In that respect's one final wrinkle. Cardinal of the requirements for Thunderbolt 4 is that a laptop vendor must support what's known as Intel VT-d based direct memory access (DMA), a surety measure that protects the system by preventing direct memory accession to preassigned domains. Because Vermont-d based undeviating memory access (DMA) is strictly an Intel technology, however, this requirement seemingly creates a barrier for AMD.
If nothing else, the rival chipmakers seem aligned in their hope to skirt the issue. "I wouldn't read IT arsenic information technology's only Intel, because of VT-d," Ziller aforementioned. "If [at AMD] there was an equivalent engineering science that supports DMA protection, that supports prevention against forceful attacks, then that would represent the requirement." Ziller deferred to AMD as to what that engineering could make up, and he too declined to say whether Intel would certify the Green Mountain State-d technology to competitors.
AMD's position has been that its customers don't want Thunderbolt. But the accompany has also said it believes it could supply Thunderbolt designs if it chose to. (The ASRock Phantom Gaming ITX TB3 motherboardRemove non-product link combines Thunderbolt 3 with an AMD X570 chipset, allowing users, if not Microcomputer makers, to combine Bolt of lightning and Ryzen themselves.)
"We act up not find much demand from OEMs for Thunderbolt support," an AMD interpreter said in an email when asked by PCWorld, before Intel's announcement, why on that point had been a few, if whatsoever, Ryzen-based notebooks with Thunderbolt in them to date. "There's no technical reason preventing AMD from supporting Thunderbolt. A discrete Thunderbolt chipset can plug in to the CPU via PCI [Express]."

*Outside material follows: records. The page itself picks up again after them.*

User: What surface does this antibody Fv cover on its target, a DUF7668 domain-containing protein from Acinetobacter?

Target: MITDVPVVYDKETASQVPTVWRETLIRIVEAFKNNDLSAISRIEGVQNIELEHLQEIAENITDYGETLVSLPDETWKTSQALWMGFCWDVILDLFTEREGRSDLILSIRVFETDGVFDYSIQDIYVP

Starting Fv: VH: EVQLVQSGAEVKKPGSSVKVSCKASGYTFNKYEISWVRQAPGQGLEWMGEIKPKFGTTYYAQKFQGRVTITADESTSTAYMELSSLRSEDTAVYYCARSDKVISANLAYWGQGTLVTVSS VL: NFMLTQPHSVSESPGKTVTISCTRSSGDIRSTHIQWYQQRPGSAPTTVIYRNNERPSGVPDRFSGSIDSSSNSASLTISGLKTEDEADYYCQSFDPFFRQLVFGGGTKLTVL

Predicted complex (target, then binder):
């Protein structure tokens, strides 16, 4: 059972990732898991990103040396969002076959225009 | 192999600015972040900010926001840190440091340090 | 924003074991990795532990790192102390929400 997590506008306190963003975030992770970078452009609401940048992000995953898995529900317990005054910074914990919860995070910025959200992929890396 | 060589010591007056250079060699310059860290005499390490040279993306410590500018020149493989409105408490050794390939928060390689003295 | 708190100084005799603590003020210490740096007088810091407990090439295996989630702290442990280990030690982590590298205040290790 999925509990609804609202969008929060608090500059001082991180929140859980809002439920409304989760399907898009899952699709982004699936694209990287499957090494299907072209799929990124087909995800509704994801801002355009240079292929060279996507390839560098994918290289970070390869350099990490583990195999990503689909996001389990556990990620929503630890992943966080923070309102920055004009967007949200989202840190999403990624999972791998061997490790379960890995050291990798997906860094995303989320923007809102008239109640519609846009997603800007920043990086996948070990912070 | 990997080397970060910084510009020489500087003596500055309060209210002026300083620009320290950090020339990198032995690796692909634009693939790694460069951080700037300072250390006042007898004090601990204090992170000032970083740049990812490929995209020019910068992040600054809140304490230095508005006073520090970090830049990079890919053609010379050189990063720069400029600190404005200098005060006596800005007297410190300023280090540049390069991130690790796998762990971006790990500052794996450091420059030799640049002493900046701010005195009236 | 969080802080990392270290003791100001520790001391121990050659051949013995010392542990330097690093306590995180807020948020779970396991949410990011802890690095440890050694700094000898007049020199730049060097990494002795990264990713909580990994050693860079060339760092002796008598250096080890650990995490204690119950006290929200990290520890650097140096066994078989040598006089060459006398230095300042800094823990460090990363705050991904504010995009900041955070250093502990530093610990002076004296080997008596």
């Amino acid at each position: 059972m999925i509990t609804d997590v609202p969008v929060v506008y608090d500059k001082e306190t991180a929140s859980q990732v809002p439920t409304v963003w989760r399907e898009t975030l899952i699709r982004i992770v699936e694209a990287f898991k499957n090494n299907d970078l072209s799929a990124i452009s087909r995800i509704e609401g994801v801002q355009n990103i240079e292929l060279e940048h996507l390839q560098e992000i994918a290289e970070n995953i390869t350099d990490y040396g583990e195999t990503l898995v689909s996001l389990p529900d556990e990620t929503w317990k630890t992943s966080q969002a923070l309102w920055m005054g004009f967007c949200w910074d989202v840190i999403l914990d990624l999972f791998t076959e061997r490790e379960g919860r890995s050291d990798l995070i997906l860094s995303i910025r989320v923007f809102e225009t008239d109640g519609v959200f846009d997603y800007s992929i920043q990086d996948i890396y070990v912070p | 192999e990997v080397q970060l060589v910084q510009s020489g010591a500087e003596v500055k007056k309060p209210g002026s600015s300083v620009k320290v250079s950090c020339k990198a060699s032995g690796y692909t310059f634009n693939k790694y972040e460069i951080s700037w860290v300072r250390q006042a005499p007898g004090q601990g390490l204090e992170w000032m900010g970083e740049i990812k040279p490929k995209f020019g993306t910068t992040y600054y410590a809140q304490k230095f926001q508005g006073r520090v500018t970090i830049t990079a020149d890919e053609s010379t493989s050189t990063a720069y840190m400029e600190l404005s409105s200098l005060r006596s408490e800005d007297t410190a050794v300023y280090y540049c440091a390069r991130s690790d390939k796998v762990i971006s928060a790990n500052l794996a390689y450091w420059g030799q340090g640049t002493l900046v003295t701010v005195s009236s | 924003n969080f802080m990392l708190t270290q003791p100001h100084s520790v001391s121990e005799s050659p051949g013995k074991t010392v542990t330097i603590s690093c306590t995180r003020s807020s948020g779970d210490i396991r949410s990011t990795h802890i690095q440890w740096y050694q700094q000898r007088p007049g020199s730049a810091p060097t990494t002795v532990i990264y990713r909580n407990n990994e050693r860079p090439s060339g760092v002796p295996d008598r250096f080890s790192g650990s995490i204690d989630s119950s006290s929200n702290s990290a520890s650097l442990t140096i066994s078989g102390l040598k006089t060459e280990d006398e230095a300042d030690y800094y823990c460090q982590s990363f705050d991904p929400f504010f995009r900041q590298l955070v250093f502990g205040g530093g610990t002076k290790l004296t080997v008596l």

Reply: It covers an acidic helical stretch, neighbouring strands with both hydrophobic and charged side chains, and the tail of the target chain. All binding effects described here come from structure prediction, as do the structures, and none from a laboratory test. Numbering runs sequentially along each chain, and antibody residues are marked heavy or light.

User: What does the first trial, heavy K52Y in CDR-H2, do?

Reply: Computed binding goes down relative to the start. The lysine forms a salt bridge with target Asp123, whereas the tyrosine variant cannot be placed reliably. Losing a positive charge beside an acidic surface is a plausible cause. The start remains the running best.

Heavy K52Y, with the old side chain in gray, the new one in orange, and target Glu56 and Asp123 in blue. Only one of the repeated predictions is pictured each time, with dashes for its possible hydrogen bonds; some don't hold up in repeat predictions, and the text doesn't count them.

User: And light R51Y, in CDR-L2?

But as for Intel's technical requirements, AMD believes the company has satisfied them. AMD's "Zen 2" computer architecture (the foundation for the Ryzen 3000 series CPUs) architecture "supports DMA security in pre-boot and Osmium environments via AMD-Vi (IOMMU) connected USB and PCIe interfaces," accordant to an AMD representative, via electronic mail. (Like Intel's VT-d, AMD-Vi also supports virtualization of I/O resources, or directed I/O.)
AMD's representative said that he couldn't speak to Intel's requirements—including Ziller's comments about an AMD "equivalent to VT-d—but only what AMD's own processors support. "What I can tell you is that 'Dose 2' supports DMA, that is consistent with the Microsoft Secured-Core Microcomputer opening, some pre- and post-OS, through USB and PCIe interfaces," he wrote.
Updated at 5:42 PM with extra details from AMD.